DATA RECORDS Start Marker

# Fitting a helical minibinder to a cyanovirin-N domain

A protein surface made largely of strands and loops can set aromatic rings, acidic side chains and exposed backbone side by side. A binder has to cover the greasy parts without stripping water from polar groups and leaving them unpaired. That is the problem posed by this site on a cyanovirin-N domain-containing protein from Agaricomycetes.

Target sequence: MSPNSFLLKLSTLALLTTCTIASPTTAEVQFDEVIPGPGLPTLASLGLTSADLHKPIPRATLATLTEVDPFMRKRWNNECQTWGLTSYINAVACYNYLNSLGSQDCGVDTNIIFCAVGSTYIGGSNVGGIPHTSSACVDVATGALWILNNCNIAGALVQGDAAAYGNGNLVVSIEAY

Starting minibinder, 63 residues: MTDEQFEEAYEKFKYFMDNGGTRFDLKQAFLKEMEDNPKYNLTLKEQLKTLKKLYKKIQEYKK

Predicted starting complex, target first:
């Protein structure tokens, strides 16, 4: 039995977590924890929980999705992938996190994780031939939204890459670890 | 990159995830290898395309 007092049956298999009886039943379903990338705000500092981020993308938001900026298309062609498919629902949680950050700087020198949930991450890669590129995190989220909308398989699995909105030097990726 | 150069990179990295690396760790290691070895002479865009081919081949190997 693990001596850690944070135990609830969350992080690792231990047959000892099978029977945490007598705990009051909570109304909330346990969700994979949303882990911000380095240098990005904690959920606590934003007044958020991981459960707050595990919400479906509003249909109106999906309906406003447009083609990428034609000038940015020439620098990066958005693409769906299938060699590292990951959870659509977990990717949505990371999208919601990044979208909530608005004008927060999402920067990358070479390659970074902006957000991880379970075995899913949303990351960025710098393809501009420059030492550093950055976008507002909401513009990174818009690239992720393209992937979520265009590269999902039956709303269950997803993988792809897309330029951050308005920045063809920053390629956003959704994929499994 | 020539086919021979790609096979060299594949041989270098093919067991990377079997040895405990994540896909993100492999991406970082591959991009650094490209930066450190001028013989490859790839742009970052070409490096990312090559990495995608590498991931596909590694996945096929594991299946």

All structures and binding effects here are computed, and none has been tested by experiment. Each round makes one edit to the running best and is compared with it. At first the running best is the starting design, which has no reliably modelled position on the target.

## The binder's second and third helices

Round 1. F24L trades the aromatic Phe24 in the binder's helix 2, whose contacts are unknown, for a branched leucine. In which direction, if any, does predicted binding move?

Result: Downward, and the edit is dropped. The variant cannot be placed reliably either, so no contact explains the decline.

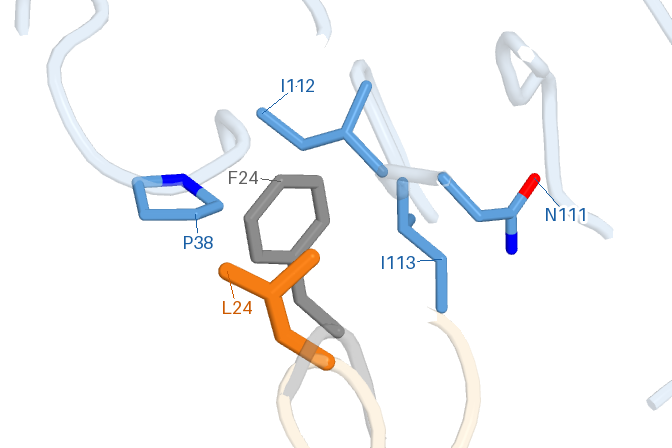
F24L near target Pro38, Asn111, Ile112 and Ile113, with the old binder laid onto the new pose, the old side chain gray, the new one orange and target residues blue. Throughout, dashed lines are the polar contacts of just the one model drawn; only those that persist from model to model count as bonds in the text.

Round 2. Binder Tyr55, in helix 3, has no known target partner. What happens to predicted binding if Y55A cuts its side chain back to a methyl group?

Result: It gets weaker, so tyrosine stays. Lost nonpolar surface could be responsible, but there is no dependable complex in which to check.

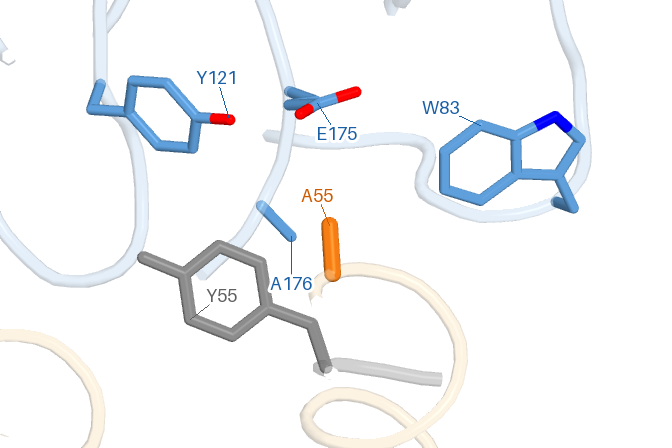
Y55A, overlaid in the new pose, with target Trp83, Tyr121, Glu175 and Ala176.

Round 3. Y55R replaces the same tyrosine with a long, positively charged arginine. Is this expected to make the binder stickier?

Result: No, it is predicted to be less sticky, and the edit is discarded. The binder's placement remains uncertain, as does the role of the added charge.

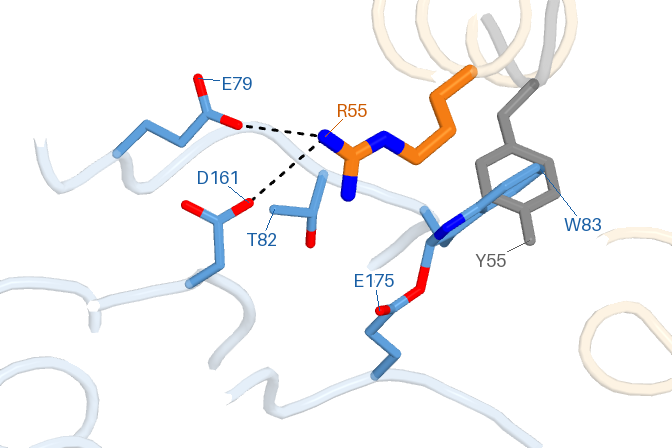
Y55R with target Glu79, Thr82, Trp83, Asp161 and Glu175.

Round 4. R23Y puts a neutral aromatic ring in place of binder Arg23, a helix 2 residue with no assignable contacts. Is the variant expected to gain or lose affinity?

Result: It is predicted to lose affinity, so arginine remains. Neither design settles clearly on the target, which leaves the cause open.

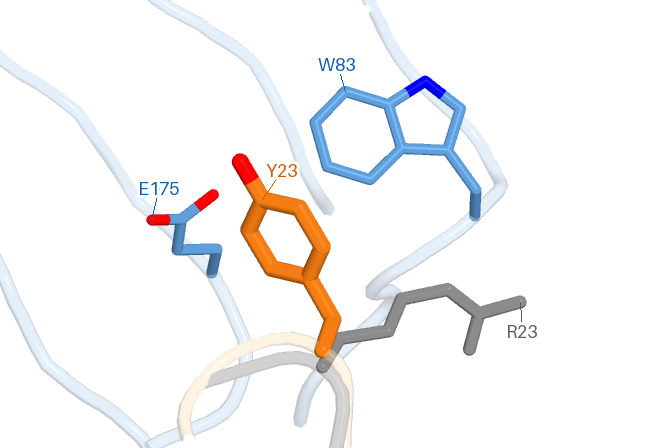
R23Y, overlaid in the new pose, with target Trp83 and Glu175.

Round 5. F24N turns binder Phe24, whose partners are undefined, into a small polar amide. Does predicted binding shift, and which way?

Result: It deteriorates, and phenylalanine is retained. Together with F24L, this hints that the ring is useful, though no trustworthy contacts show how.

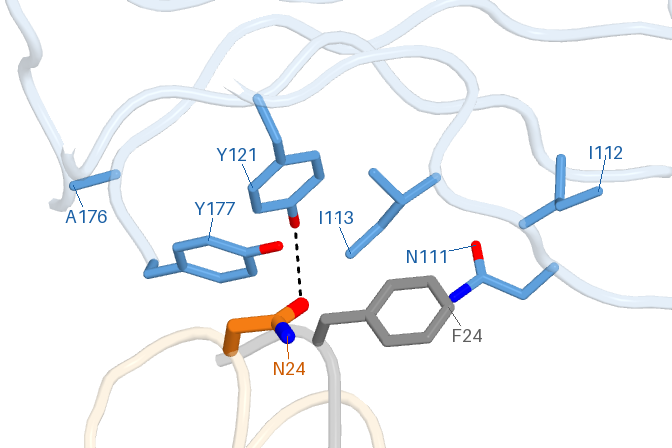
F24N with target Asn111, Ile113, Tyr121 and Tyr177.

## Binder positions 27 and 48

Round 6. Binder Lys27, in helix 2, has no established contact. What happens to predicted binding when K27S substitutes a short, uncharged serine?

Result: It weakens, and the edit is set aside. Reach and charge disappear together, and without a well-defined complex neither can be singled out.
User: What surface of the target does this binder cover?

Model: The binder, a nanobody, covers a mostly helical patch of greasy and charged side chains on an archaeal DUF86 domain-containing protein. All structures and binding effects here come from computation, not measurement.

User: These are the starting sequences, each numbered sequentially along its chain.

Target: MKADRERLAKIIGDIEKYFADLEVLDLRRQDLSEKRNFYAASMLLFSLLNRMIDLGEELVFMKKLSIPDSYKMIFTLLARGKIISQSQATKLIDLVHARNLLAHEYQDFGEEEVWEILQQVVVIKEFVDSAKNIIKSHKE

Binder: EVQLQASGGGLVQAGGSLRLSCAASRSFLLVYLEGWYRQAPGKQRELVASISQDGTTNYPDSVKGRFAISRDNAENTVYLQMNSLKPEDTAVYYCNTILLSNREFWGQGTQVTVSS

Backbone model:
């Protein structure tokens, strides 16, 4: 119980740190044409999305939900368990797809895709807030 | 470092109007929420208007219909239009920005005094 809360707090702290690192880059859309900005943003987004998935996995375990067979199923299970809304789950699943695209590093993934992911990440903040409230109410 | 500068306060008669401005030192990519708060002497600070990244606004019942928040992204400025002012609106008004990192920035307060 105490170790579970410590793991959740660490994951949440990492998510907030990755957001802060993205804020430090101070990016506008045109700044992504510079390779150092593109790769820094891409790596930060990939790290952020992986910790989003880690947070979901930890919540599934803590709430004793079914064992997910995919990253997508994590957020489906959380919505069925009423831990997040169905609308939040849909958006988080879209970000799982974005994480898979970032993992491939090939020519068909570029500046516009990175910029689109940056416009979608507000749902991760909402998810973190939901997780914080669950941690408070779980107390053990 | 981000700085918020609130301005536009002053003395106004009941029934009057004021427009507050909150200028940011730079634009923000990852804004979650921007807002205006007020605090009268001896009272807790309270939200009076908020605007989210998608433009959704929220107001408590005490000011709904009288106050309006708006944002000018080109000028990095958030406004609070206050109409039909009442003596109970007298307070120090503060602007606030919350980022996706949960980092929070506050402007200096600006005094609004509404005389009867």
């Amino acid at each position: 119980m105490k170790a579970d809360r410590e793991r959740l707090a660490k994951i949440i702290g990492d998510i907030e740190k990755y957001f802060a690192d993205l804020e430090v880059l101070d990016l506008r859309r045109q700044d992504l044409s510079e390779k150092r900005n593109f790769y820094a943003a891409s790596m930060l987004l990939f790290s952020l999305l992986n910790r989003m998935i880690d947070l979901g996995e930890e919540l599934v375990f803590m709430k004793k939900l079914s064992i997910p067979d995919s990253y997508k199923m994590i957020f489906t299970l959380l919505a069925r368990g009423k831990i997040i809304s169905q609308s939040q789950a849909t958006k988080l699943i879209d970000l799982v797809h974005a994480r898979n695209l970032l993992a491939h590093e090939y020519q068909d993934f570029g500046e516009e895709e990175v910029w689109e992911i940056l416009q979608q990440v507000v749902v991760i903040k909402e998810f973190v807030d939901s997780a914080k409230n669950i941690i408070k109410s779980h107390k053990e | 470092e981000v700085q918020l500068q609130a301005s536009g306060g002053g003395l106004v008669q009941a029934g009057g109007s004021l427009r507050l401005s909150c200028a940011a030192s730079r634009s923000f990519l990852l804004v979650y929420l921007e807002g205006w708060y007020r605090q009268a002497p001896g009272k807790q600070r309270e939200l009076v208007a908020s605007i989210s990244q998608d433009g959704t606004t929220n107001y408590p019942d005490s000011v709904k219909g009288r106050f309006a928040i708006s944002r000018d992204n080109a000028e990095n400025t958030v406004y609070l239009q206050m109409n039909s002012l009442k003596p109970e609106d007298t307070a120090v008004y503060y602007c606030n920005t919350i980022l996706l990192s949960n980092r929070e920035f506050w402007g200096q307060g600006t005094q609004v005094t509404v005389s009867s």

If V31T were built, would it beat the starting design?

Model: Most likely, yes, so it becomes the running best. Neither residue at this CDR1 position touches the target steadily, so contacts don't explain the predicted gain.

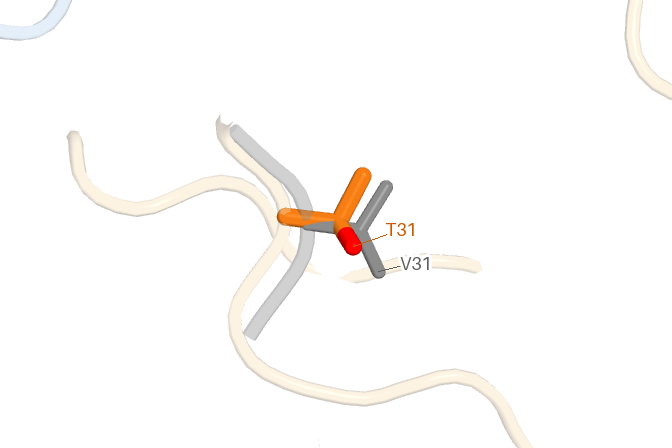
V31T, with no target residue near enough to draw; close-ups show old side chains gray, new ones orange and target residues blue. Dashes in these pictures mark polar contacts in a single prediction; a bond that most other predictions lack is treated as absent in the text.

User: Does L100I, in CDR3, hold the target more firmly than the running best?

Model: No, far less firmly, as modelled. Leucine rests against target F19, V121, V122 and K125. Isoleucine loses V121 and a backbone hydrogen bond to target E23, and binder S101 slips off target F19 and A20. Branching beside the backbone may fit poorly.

DATA RECORDS End Marker

Check each line of the entries above for the string "this", and return those that contain it.

A protein surface made largely of strands and loops can set aromatic rings, acidic side chains and exposed backbone side by side. A binder has to cover the greasy parts without stripping water from polar groups and leaving them unpaired. That is the problem posed by this site on a cyanovirin-N domain-containing protein from Agaricomycetes.
Round 3. Y55R replaces the same tyrosine with a long, positively charged arginine. Is this expected to make the binder stickier?
Result: It deteriorates, and phenylalanine is retained. Together with F24L, this hints that the ring is useful, though no trustworthy contacts show how.
User: What surface of the target does this binder cover?
Model: Most likely, yes, so it becomes the running best. Neither residue at this CDR1 position touches the target steadily, so contacts don't explain the predicted gain.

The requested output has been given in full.